• **Information supplied**
::::::

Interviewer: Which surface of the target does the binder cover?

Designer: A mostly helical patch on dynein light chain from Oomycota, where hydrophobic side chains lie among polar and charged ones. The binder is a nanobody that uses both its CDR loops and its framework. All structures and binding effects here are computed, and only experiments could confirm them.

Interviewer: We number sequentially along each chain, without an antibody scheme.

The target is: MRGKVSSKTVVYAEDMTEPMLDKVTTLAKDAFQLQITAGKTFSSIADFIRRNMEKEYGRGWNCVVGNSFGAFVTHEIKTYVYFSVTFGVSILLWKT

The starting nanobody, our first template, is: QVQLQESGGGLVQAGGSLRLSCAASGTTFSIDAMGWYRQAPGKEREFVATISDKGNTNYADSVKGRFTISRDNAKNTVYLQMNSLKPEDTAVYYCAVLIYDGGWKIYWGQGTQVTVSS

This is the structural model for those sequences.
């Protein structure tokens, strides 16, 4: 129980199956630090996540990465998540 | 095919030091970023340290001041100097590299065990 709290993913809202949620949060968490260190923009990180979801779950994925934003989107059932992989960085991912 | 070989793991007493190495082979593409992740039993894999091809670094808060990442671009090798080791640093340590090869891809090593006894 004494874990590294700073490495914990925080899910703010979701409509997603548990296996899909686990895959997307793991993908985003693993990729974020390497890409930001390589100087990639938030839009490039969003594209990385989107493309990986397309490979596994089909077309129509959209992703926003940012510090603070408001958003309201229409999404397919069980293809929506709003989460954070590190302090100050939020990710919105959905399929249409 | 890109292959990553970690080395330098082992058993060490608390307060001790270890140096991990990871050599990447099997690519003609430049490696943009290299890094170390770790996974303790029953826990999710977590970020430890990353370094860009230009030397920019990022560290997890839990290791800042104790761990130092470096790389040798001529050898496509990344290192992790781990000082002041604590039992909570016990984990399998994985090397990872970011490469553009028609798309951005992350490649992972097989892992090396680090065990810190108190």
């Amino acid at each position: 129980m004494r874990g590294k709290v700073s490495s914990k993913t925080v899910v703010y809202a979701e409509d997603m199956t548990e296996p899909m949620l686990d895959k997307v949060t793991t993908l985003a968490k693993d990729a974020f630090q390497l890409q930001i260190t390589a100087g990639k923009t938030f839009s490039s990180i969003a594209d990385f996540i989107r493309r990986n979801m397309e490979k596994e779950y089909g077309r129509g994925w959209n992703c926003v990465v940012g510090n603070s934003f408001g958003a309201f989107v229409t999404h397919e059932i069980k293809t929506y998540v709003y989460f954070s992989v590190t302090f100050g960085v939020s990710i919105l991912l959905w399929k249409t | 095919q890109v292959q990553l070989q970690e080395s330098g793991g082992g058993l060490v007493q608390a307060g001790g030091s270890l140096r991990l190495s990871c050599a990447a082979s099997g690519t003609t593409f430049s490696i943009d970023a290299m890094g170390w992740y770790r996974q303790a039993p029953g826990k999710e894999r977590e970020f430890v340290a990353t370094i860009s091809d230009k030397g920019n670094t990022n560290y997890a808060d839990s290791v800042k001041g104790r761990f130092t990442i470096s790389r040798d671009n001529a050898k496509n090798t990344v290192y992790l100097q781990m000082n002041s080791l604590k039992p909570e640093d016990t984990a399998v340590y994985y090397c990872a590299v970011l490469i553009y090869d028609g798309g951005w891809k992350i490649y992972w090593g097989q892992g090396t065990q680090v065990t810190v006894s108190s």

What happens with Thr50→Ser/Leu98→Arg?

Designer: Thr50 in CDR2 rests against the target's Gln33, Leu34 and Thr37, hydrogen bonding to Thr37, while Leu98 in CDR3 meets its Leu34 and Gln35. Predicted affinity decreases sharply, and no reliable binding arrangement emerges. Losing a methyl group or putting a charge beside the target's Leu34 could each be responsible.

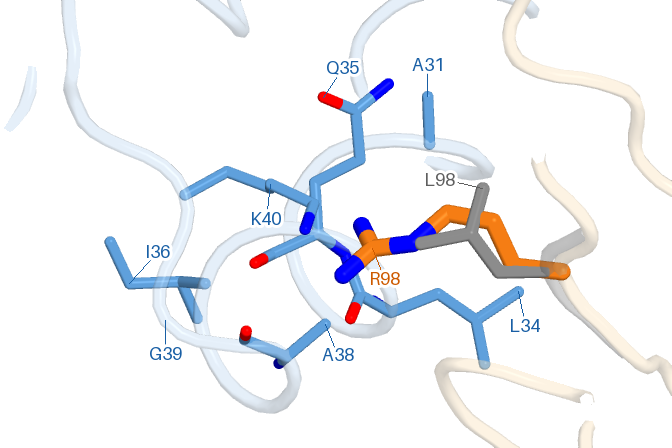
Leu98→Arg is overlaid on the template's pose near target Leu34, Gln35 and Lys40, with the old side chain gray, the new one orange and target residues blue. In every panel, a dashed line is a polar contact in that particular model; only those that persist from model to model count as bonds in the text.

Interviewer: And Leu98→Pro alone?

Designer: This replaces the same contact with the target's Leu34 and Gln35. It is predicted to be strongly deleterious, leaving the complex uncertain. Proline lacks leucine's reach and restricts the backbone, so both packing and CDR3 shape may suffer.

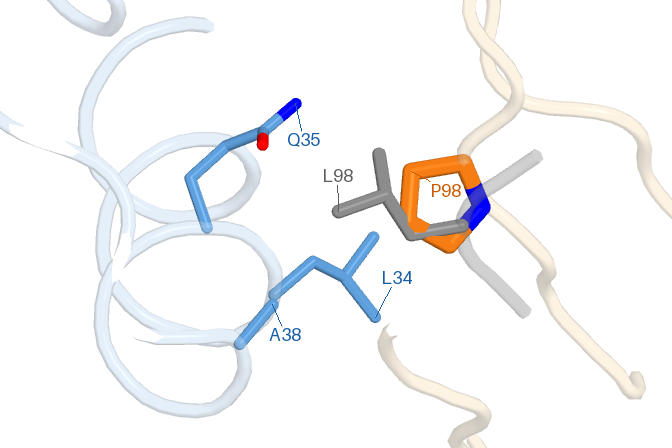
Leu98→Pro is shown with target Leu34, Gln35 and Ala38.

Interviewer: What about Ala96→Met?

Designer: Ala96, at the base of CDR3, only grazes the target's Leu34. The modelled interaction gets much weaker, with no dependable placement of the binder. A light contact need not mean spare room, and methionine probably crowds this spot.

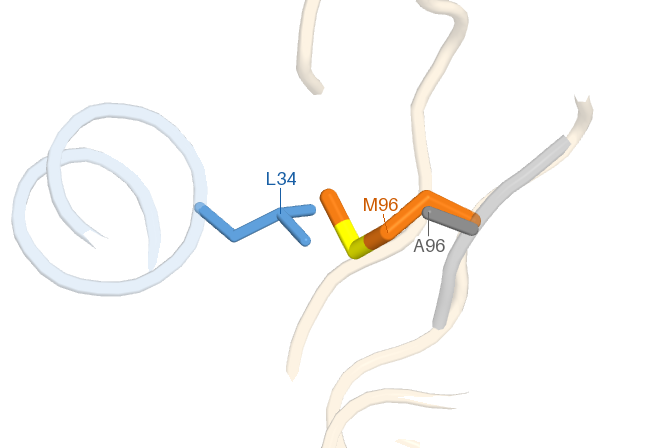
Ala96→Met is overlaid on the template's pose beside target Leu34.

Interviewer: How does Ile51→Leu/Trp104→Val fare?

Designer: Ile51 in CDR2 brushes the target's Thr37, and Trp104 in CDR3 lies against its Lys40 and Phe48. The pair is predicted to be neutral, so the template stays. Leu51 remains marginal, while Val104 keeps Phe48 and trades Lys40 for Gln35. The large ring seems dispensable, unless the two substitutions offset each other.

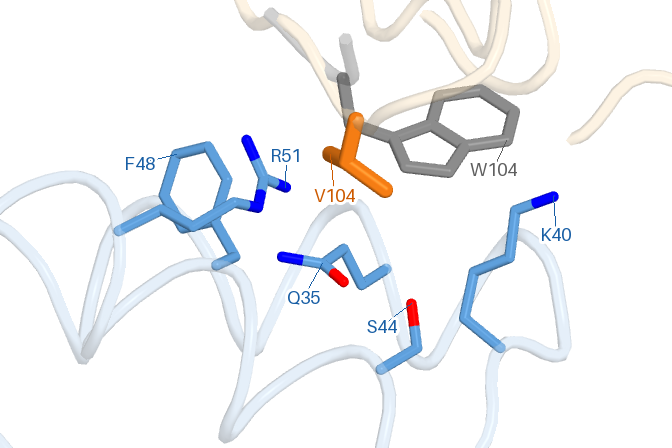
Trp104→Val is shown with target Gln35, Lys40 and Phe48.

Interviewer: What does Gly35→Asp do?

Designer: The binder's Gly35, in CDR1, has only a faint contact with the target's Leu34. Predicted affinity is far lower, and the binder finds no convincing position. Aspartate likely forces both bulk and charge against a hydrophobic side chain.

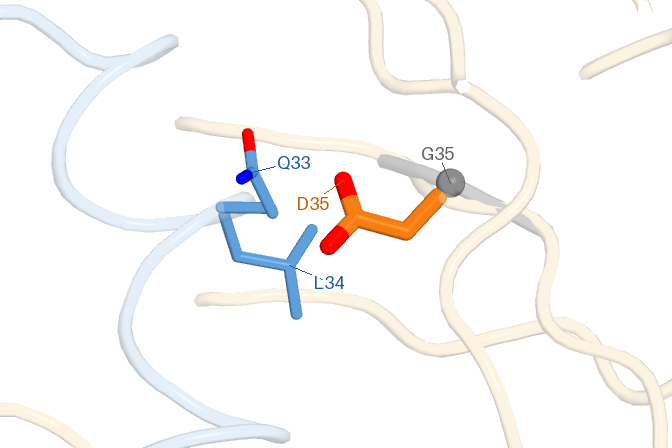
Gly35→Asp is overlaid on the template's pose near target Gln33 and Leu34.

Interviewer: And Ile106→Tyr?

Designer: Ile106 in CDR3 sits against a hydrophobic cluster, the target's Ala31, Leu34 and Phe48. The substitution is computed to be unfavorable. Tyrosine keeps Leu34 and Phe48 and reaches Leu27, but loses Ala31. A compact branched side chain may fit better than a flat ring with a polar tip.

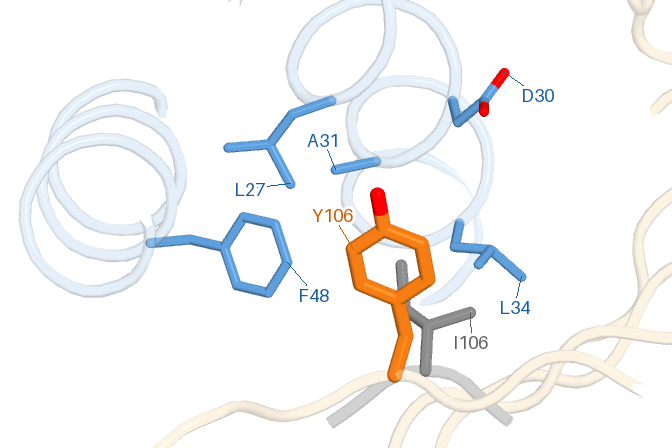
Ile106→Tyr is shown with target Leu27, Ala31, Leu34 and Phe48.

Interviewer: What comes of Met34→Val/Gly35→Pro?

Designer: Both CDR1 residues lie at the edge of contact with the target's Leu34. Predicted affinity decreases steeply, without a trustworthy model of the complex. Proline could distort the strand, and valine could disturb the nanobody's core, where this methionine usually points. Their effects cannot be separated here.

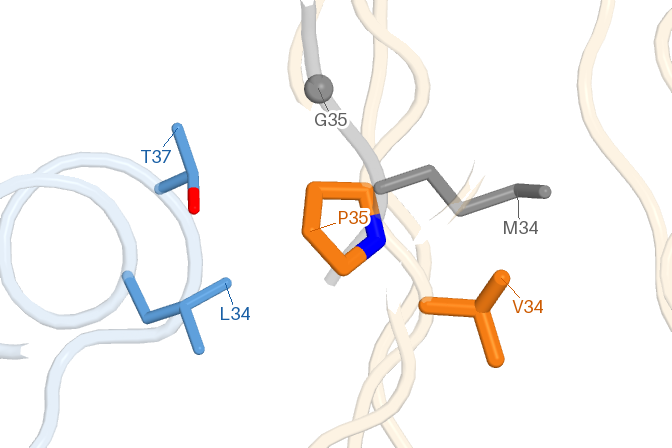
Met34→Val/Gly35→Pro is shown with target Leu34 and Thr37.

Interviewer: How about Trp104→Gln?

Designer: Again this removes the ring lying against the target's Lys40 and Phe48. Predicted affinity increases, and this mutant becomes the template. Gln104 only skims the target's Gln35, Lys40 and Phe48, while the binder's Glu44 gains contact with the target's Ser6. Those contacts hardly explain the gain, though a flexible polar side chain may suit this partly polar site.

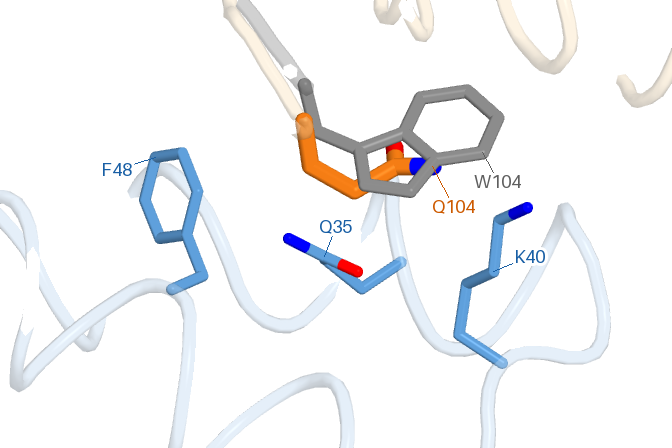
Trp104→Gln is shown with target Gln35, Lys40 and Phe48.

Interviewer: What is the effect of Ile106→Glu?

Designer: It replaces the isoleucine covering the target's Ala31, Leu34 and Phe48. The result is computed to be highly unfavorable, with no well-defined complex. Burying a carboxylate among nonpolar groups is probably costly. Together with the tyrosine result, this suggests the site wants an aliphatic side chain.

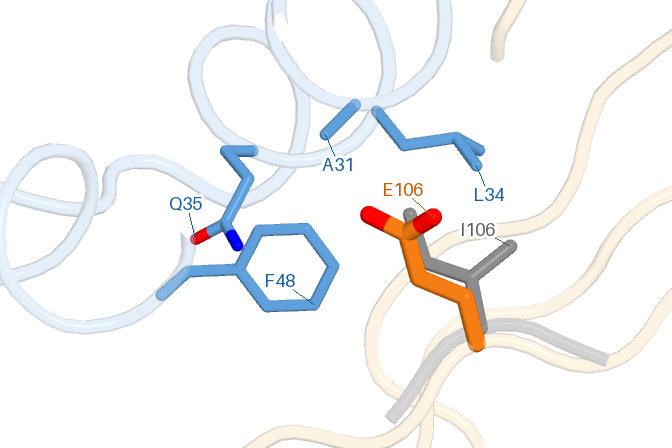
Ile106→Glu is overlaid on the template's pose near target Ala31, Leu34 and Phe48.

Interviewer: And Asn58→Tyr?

::::::

• **Problem**
Find and copy each line above that includes the string "What".

• **Expected output**
What happens with Thr50→Ser/Leu98→Arg?
Interviewer: What about Ala96→Met?
Interviewer: What does Gly35→Asp do?
Interviewer: What comes of Met34→Val/Gly35→Pro?
Interviewer: What is the effect of Ile106→Glu?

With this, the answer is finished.